*** Opening of Dataset records ***

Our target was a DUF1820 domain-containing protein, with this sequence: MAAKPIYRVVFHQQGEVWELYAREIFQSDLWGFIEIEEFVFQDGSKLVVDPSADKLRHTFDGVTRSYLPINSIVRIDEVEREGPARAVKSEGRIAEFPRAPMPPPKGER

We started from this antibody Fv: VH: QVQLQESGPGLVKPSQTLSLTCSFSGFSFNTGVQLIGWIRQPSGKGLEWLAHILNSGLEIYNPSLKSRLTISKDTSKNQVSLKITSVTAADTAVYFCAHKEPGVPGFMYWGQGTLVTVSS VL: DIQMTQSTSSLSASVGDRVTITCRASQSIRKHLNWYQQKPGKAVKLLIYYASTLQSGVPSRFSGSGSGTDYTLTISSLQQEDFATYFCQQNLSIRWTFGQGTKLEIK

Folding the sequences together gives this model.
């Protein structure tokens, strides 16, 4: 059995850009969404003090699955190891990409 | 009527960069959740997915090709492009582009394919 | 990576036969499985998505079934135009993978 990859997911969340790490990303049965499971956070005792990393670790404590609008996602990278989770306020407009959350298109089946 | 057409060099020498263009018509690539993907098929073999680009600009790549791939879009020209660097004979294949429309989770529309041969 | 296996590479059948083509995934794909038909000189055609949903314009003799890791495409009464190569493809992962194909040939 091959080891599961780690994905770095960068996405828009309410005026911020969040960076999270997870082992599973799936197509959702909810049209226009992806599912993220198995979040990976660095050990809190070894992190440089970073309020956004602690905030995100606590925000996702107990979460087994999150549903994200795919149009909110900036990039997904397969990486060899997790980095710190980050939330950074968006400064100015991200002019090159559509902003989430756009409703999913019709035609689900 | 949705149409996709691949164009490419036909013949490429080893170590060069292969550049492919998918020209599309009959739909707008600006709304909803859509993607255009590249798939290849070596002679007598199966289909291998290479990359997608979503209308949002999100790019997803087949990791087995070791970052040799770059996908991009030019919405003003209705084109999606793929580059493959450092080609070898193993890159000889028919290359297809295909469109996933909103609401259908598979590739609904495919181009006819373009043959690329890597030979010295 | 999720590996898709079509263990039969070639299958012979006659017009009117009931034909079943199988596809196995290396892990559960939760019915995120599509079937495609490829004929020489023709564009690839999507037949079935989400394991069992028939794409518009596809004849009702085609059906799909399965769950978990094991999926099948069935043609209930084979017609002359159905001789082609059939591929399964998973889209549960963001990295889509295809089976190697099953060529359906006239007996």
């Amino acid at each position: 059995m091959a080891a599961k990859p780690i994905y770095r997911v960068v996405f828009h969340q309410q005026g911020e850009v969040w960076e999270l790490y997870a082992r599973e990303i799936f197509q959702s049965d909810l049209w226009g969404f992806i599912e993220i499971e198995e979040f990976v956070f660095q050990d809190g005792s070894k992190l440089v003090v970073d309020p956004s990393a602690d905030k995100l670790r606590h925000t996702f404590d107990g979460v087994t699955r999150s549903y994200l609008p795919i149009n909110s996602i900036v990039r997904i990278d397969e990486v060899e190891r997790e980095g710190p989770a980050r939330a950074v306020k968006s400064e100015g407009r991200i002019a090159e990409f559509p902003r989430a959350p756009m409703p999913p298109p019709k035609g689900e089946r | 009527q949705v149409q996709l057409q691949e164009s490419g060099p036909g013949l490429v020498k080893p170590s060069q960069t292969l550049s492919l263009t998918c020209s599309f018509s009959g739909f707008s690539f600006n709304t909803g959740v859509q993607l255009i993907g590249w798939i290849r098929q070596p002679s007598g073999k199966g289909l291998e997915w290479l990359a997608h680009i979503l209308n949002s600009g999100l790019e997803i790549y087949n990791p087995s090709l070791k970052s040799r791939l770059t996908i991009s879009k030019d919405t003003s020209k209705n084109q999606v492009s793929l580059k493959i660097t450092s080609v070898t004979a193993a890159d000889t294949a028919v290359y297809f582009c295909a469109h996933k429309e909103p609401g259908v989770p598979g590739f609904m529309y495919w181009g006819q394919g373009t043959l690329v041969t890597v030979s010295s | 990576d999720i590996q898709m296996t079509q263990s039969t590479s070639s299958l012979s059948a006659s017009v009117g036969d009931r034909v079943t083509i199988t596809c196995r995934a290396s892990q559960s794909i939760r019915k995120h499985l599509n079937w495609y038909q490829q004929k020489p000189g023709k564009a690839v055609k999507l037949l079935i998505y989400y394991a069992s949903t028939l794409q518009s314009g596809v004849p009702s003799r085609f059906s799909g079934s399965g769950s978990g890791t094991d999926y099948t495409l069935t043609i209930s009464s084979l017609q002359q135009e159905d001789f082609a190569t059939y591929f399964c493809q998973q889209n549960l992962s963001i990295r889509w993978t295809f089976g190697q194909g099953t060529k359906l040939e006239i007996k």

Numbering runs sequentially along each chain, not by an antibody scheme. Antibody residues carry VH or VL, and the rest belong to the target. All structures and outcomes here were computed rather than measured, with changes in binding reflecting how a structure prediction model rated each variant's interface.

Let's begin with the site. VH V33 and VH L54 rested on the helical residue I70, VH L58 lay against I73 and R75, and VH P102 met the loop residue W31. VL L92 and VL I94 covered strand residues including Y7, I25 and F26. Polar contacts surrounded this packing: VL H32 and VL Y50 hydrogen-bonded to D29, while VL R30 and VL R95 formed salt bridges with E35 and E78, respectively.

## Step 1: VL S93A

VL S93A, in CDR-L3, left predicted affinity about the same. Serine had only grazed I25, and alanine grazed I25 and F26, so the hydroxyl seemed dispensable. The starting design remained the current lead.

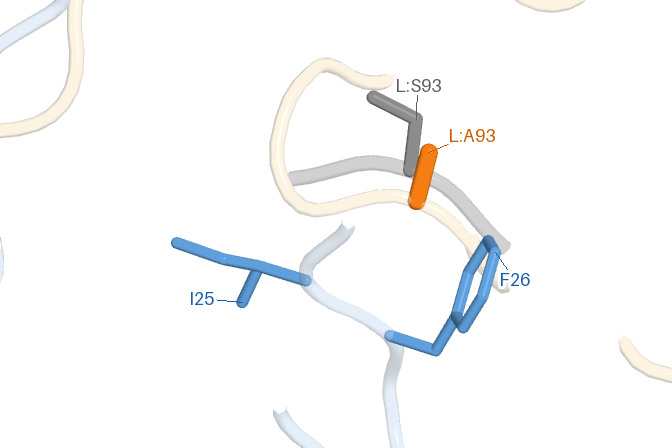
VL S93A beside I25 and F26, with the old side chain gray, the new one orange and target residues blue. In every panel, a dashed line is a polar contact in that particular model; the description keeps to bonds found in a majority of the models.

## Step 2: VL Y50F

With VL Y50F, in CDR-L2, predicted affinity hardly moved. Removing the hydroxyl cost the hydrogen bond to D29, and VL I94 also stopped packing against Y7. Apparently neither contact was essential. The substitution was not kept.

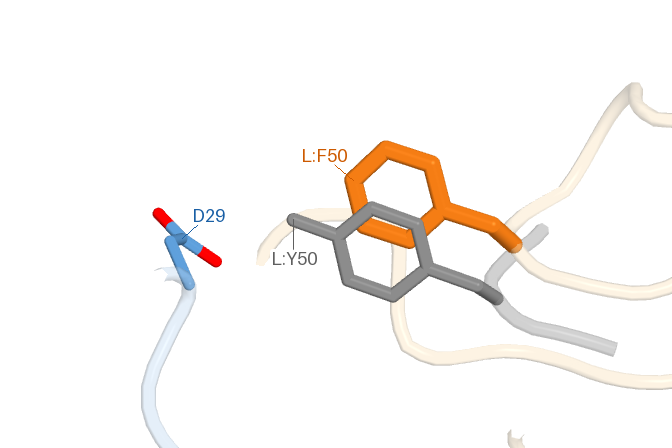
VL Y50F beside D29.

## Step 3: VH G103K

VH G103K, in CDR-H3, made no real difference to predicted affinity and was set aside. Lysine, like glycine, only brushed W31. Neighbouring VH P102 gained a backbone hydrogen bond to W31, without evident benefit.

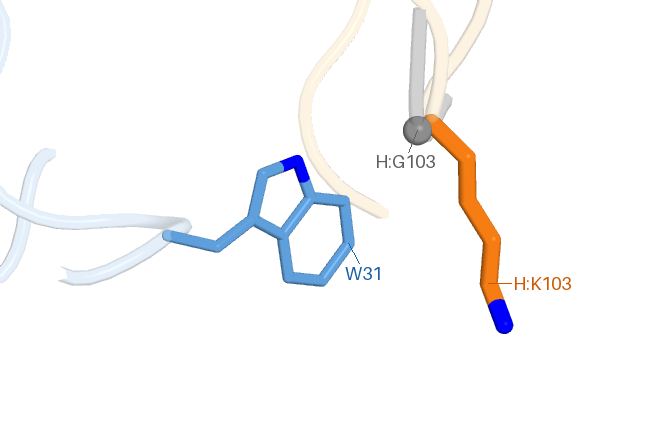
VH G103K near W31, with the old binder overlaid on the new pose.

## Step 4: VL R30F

*** Close of Dataset records ***

▶ [Requirement]:
From the top of the listing above, restate each line word for word up to and including the line with "Folding the sequences"; add nothing else.

▶ [Reply]:
Our target was a DUF1820 domain-containing protein, with this sequence: MAAKPIYRVVFHQQGEVWELYAREIFQSDLWGFIEIEEFVFQDGSKLVVDPSADKLRHTFDGVTRSYLPINSIVRIDEVEREGPARAVKSEGRIAEFPRAPMPPPKGER

We started from this antibody Fv: VH: QVQLQESGPGLVKPSQTLSLTCSFSGFSFNTGVQLIGWIRQPSGKGLEWLAHILNSGLEIYNPSLKSRLTISKDTSKNQVSLKITSVTAADTAVYFCAHKEPGVPGFMYWGQGTLVTVSS VL: DIQMTQSTSSLSASVGDRVTITCRASQSIRKHLNWYQQKPGKAVKLLIYYASTLQSGVPSRFSGSGSGTDYTLTISSLQQEDFATYFCQQNLSIRWTFGQGTKLEIK

Folding the sequences together gives this model.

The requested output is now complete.